Things are very different now though.

In the middle of the 20th century, most people agreed that private motoring was the future. But since the 1990's cities have been slowly squeezing cars out, and this process is likely to accelerate as the infrastructure that accommodated them crumbles and is not replaced. Urban motorways are a thing of the past.

New roads are still being built between cities though (astonishingly these schemes are almost universally and uncritically referred to as 'improvements'). But where do these roads lead? More and more, motorists will end up parking on the edge of town in a park-and-ride, completing their journey by public transport. More and more people will start to wonder if it is a good idea to invest a huge sum of money in 12 square metres of rapidly-depreciating bent tinwork that can't even take them where they want to go.
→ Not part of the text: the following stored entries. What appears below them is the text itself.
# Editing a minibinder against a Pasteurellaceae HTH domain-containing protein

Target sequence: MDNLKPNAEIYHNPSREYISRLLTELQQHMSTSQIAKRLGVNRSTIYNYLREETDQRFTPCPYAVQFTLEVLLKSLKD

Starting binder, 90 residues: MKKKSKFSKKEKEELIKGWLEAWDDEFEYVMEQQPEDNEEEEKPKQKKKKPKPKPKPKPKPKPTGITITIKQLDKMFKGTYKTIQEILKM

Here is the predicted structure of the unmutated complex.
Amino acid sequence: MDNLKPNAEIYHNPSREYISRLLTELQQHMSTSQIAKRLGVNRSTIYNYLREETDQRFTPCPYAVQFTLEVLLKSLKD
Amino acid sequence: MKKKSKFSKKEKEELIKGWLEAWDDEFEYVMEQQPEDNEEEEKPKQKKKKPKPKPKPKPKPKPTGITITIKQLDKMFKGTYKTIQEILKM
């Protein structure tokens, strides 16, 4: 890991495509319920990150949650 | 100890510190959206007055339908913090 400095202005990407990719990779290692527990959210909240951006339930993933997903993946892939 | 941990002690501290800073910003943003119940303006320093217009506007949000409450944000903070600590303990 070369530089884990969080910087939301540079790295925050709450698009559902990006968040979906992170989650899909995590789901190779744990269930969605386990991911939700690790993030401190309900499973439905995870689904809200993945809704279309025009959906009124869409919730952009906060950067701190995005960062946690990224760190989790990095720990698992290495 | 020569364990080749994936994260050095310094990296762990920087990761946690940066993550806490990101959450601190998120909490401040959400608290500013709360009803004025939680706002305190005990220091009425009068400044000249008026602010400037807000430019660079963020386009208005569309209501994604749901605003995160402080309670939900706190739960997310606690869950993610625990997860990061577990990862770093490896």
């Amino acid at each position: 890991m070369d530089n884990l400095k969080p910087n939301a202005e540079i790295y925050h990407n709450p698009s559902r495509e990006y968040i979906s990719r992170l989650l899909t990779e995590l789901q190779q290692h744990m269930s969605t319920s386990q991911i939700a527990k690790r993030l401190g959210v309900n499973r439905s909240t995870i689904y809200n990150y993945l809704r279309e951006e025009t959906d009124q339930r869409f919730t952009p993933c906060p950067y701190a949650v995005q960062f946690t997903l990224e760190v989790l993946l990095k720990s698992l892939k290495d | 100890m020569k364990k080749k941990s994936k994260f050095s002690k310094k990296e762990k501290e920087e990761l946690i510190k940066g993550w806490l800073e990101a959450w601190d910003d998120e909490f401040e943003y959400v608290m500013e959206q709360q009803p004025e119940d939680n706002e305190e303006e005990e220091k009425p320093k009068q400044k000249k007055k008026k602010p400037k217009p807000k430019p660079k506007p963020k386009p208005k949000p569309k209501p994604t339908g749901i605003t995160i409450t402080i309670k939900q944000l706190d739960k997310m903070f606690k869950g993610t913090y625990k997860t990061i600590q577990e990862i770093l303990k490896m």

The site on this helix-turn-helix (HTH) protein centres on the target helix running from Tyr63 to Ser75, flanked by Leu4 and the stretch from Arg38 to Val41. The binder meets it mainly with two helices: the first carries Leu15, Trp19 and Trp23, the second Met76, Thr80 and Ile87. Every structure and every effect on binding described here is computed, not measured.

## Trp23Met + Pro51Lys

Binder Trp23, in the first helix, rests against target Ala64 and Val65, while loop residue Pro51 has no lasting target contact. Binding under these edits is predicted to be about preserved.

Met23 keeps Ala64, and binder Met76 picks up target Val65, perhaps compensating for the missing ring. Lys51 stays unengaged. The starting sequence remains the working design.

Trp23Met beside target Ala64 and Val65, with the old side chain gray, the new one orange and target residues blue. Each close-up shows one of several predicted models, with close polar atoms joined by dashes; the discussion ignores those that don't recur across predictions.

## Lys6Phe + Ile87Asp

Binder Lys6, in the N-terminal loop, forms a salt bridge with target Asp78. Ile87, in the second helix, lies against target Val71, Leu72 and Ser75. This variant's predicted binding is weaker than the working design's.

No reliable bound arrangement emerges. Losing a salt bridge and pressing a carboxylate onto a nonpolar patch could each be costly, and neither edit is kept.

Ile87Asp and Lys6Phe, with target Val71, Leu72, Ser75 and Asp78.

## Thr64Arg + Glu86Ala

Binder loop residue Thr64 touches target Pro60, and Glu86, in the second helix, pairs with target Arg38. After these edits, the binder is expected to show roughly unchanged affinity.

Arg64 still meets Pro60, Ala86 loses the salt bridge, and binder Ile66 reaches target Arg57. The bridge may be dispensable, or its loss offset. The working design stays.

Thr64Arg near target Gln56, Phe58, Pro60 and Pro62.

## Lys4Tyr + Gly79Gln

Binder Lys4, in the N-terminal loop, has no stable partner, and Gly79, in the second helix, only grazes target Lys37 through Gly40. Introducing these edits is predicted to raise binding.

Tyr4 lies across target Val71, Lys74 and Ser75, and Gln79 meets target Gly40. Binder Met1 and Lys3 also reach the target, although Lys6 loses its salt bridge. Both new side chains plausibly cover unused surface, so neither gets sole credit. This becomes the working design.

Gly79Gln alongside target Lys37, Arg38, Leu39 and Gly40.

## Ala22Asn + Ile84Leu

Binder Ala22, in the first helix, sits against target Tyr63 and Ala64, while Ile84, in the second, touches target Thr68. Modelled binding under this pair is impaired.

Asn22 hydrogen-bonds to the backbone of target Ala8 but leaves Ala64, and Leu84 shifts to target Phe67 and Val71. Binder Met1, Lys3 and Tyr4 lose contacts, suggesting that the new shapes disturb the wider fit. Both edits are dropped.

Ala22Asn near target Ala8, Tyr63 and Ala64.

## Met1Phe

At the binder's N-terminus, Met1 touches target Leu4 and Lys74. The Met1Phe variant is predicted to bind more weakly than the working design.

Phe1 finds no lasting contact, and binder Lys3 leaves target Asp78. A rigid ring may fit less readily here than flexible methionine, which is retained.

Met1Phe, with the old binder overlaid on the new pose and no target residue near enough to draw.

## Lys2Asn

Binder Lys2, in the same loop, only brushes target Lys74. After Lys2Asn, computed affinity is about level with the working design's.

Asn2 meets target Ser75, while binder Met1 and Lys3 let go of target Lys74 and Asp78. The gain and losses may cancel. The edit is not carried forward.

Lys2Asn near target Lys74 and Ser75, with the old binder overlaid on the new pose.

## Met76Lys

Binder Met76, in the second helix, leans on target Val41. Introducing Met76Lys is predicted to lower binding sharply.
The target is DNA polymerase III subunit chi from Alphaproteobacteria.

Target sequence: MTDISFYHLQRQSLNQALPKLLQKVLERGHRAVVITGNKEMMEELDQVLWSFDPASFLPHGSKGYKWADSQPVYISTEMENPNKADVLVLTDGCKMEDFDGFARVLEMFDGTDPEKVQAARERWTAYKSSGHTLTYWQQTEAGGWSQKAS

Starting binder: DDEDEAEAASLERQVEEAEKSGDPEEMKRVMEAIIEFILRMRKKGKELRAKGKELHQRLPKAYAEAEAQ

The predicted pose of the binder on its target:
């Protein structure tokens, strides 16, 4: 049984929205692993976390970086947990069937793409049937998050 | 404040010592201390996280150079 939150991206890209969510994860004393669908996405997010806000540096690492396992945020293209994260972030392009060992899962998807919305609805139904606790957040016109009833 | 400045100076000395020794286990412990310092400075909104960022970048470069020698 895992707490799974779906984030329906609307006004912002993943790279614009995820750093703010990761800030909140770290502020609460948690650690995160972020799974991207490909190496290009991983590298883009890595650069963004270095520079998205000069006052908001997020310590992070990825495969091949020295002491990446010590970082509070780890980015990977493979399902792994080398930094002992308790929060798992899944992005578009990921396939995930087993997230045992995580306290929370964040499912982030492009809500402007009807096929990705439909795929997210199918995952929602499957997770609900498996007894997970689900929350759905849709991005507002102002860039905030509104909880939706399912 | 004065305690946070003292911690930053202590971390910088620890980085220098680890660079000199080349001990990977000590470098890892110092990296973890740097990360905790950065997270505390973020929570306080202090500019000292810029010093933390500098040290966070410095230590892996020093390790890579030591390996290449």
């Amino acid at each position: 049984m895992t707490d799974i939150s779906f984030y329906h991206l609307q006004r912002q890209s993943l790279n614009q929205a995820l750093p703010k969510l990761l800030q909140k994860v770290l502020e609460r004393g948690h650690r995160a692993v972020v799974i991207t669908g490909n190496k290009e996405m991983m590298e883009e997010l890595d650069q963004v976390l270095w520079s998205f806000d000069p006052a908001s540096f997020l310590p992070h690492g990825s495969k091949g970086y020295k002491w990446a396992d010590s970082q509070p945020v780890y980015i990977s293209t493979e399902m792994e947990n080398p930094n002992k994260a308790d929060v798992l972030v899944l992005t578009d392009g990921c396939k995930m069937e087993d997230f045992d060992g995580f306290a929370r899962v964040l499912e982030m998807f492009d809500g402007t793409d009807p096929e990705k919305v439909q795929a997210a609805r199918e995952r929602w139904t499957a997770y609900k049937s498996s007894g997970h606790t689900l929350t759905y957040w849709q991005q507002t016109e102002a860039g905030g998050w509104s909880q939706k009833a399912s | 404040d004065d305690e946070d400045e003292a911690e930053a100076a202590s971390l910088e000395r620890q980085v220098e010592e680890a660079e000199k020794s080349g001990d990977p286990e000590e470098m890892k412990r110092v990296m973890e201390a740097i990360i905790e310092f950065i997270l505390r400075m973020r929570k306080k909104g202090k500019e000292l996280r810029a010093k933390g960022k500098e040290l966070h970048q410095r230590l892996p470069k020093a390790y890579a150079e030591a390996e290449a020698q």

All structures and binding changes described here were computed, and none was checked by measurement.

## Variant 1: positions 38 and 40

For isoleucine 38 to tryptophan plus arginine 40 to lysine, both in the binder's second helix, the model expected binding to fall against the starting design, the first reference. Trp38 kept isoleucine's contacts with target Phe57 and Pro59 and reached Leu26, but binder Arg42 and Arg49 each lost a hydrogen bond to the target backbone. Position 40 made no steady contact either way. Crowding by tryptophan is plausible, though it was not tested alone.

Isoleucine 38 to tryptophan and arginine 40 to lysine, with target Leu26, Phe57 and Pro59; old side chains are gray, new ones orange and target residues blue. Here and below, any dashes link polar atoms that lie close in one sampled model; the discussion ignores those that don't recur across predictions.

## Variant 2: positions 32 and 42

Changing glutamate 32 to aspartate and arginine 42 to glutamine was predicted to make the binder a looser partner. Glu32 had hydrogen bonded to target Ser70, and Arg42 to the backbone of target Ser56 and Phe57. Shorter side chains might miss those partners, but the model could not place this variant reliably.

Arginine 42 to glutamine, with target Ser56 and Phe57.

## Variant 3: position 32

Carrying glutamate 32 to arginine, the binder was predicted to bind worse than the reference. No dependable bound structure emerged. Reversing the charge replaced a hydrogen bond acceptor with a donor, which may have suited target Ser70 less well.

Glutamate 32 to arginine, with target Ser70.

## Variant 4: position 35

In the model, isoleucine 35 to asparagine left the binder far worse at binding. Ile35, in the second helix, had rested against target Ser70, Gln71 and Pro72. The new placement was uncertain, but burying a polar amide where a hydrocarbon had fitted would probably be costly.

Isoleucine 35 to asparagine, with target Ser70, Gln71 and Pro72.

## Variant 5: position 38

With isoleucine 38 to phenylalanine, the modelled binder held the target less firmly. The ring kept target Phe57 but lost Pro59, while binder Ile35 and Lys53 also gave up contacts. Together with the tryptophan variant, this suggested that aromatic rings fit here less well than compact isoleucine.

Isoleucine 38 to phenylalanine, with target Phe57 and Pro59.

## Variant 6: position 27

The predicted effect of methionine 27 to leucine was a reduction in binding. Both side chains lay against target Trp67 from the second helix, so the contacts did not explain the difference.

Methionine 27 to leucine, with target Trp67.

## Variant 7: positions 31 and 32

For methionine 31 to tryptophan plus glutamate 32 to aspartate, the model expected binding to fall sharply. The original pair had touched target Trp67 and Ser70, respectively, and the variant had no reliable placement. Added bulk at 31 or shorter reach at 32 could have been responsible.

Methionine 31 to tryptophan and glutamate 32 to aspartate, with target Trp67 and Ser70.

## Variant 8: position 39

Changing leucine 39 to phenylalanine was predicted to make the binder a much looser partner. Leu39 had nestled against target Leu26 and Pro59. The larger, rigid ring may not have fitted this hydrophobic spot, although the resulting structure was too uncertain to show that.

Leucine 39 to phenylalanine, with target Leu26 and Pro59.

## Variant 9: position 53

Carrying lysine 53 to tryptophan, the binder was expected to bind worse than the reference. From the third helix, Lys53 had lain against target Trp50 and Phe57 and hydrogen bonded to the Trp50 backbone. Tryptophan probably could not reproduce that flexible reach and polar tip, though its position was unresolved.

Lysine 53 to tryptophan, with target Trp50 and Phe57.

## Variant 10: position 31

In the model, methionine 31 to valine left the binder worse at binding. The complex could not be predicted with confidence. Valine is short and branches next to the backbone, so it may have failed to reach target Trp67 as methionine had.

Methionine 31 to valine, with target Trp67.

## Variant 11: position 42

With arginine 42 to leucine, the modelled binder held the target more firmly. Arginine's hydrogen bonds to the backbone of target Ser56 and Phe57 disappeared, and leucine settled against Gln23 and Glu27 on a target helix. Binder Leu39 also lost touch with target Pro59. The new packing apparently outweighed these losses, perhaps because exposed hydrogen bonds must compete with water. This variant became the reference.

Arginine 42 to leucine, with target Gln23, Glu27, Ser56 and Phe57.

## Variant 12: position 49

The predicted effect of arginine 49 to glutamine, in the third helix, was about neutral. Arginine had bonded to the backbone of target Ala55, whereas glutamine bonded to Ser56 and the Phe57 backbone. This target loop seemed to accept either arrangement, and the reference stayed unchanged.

COVID-19 and the climate emergency will change lots of things. But people will still move around for business and pleasure, and in the medium to long term rail can play an increasingly important role in allowing them to do this. It will need to evolve, and it will need to re-learn what 'flexibility' is.

Just as energy is becoming more complex and localised, so is transport. Cars are not going to go away, but just as oil has lost its crown among energy sources so the motor car is losing its primacy as a form of transport as personal e-mobility, cycling and walking gain priority. COVID-19 is a setback for public transport, but one that it can largely recover from.